Je nach Anlageform unterscheidet sich die Anwendung dieser Ansätze. Bei ethisch-ökologischen Investmentfonds werden oft  mehrere Ansätze von den Anbietern miteinander kombiniert. Die Informationen, ob ein Titel auch den ethischen und ökologischen Anforderungen des Fonds entspricht, liefern hier dann meist so genannte Nachhaltigkeits-Ratingagenturen. In einigen Fällen haben Fondsgesellschaften auch eine eigene Abteilung, die für das Nachhaltigkeits-Rating zuständig ist.

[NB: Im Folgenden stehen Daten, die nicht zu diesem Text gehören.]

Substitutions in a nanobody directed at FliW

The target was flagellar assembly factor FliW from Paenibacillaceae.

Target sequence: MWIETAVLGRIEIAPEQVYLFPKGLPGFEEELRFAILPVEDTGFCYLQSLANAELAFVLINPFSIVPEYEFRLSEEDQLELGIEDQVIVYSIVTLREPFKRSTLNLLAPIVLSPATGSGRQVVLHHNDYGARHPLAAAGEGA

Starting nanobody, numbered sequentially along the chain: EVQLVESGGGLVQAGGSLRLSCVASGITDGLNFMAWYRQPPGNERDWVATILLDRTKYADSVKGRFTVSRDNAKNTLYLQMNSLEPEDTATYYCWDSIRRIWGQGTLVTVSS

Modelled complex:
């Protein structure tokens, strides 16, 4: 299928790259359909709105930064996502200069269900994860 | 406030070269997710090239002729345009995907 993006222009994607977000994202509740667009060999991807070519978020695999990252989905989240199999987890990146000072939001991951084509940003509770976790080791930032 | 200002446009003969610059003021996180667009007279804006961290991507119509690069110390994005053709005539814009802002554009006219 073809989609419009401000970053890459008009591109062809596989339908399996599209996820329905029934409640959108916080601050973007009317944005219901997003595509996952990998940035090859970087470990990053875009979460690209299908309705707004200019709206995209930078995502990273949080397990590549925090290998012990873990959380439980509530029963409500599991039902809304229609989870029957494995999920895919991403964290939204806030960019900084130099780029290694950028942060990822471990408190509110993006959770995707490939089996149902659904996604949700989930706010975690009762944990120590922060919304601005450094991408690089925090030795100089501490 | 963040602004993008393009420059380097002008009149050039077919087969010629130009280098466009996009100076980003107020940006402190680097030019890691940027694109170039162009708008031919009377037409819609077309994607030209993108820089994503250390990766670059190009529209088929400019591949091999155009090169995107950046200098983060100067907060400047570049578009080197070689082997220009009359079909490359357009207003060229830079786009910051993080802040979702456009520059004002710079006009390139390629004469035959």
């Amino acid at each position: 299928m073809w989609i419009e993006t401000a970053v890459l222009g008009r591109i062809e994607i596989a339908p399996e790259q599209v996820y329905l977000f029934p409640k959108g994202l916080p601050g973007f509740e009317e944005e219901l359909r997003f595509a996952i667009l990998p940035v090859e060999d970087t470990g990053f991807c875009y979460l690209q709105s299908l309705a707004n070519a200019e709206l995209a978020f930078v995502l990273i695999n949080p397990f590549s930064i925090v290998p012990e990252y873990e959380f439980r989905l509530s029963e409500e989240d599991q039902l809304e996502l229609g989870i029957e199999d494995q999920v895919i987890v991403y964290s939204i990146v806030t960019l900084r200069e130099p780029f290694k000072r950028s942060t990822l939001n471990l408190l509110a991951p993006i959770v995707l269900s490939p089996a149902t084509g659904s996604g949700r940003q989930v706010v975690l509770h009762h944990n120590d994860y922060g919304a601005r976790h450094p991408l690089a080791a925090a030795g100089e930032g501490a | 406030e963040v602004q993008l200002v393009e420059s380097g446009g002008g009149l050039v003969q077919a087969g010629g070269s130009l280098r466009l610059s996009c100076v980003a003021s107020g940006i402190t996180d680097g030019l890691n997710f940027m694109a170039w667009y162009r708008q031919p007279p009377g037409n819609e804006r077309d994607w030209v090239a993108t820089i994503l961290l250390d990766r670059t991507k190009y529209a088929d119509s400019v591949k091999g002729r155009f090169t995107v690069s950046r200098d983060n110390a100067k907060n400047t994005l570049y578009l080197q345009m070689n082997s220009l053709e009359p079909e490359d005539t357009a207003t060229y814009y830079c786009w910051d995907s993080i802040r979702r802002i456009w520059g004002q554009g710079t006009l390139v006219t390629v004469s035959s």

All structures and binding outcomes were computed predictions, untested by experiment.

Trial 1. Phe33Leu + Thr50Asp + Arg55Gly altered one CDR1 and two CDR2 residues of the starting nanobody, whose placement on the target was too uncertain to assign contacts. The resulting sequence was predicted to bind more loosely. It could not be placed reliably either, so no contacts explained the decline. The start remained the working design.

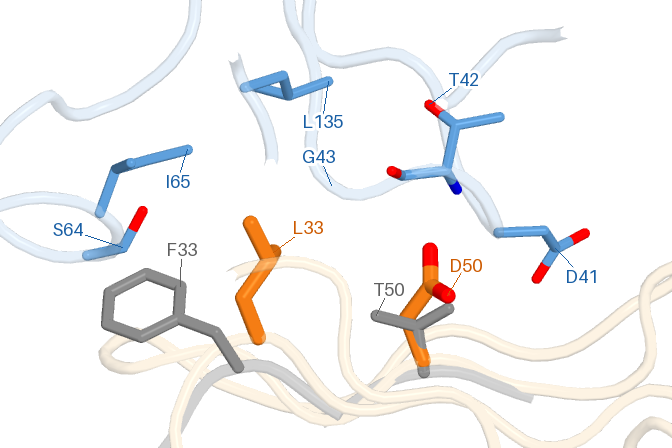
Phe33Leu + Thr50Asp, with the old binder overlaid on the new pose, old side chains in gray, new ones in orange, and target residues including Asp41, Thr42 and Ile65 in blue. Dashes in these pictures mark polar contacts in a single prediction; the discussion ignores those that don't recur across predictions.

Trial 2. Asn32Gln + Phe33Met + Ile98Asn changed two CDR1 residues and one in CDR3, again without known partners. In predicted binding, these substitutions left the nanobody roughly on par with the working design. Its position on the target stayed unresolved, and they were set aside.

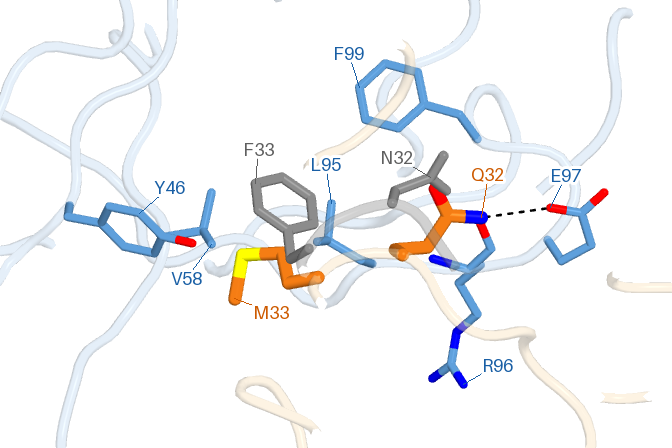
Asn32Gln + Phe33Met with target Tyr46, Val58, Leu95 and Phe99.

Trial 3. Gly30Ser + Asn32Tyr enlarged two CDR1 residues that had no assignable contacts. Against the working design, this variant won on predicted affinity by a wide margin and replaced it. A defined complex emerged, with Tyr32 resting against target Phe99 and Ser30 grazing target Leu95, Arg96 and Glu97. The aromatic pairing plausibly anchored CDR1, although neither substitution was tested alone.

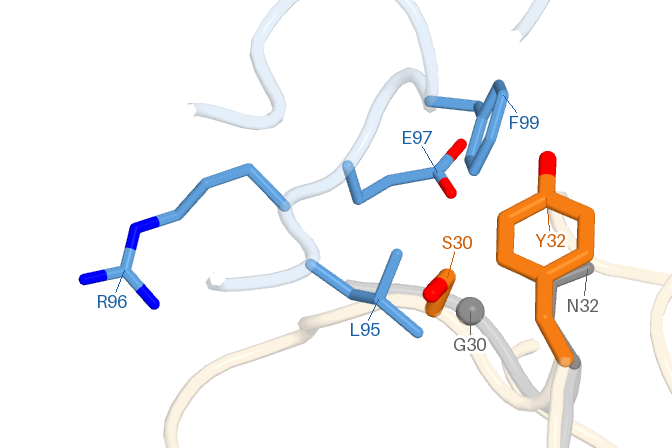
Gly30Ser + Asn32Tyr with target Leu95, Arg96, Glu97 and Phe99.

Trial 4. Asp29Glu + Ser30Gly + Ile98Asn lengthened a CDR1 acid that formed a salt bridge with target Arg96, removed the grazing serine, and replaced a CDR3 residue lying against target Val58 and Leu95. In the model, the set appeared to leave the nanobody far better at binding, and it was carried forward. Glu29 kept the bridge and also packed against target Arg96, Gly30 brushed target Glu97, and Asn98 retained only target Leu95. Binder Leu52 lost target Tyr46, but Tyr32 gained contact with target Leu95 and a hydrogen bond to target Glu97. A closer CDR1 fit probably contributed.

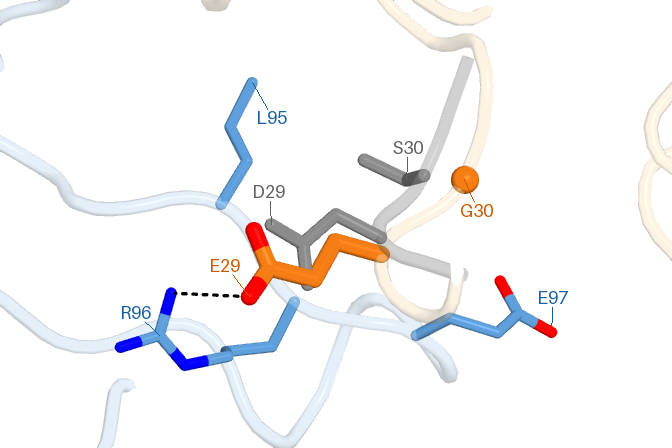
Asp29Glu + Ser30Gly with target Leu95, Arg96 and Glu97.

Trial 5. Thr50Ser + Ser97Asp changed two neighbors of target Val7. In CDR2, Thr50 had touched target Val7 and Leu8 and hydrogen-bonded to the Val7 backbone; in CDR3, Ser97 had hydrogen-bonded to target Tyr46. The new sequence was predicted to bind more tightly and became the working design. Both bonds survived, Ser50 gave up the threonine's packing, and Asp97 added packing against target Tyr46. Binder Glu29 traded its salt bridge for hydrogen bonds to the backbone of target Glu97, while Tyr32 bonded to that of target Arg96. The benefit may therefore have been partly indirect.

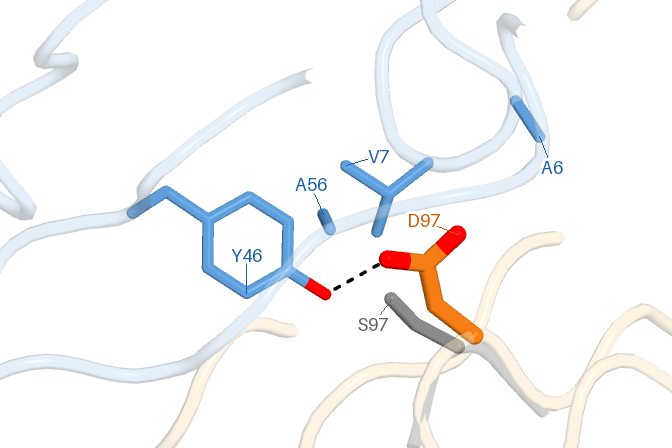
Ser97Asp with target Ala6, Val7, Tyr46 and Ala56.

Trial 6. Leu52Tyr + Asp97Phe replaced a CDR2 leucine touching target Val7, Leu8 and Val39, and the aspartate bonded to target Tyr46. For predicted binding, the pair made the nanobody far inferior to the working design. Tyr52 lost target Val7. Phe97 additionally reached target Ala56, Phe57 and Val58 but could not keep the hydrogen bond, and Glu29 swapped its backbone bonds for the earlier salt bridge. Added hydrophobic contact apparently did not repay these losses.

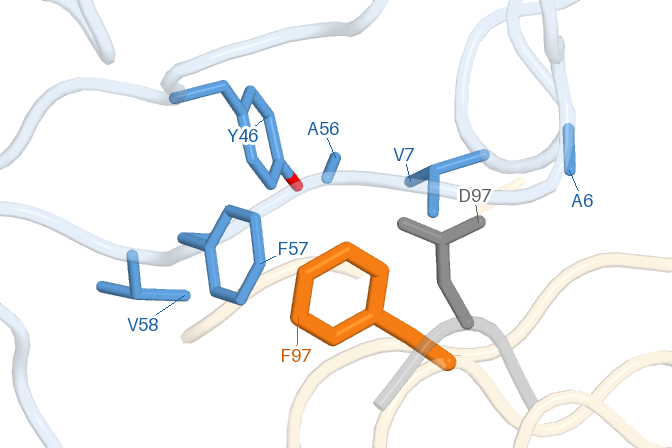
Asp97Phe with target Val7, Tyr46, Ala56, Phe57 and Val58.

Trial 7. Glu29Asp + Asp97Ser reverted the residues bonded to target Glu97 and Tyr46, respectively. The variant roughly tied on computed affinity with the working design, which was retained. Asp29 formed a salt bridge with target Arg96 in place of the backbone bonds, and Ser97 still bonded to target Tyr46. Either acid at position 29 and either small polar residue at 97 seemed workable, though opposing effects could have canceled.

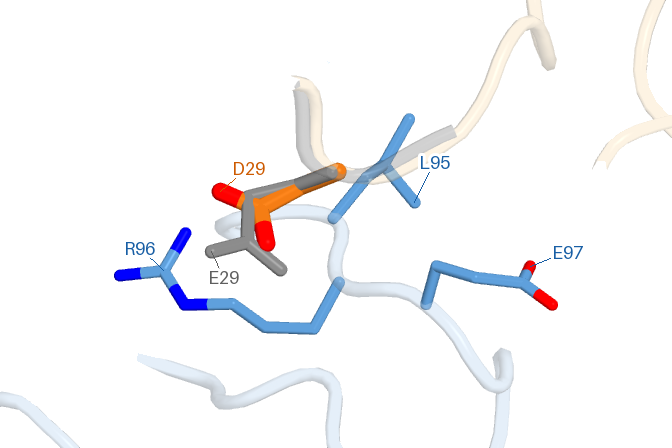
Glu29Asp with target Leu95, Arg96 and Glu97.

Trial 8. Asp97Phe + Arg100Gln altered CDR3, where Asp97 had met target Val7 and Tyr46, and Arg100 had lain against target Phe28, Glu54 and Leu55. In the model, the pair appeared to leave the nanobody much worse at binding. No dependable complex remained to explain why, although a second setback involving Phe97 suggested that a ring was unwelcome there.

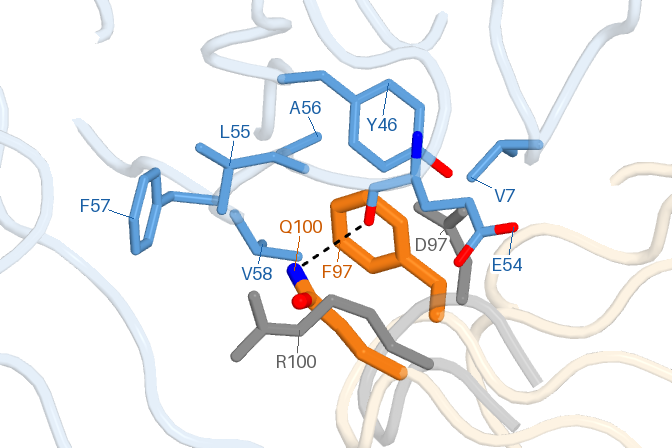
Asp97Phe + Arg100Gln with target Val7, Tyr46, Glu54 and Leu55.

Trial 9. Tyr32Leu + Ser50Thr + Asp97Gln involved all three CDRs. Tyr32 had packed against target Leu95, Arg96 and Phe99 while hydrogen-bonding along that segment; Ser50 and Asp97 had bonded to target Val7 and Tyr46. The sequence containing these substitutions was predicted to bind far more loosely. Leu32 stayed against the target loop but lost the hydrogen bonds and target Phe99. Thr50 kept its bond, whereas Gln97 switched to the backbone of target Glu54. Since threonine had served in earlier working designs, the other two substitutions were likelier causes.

Wie bei konventionellen Geldanlagen prüft der Anbieter außerdem, ob das Investment nach klassischen Finanzkennzahlen als tragfähig einzustufen ist. Denn auch eine ethisch-ökologische Form der Geldanlage muss sich rechnen.

 

Wie sicher sind ethisch-ökologische Geldanlagen?

Grundsätzlich gilt: Ethisch-ökologische Geldanlagen bergen die gleichen Chancen und Risiken wie konventionelle Geldanlagen. Wie hoch die Ertragschancen, aber auch die Verlustrisiken sind, hängt dabei in erster Linie von der Anlageform ab.
Vor jeder Anlageentscheidung ist daher erst einmal zu prüfen, welche Anlageform den persönlichen Bedürfnissen an Sicherheit, Rentabilität und Liquidität entspricht. Dabei sollte bedacht werden: Eine höhere Renditeerwartung ist in der Regel auch mit einem höheren Risiko verbunden. Die höchste Sicherheit bieten Sparanlagen aufgrund der gesetzlichen Einlagensicherung.
Für alle Anlageformen gibt es mittlerweile Finanzprodukte, bei denen die jeweiligen Anbieter ethisch-ökologische Kriterien berücksichtigen – egal ob Girokonto, Sparbuch, Investmentfonds oder Riester-Versicherung.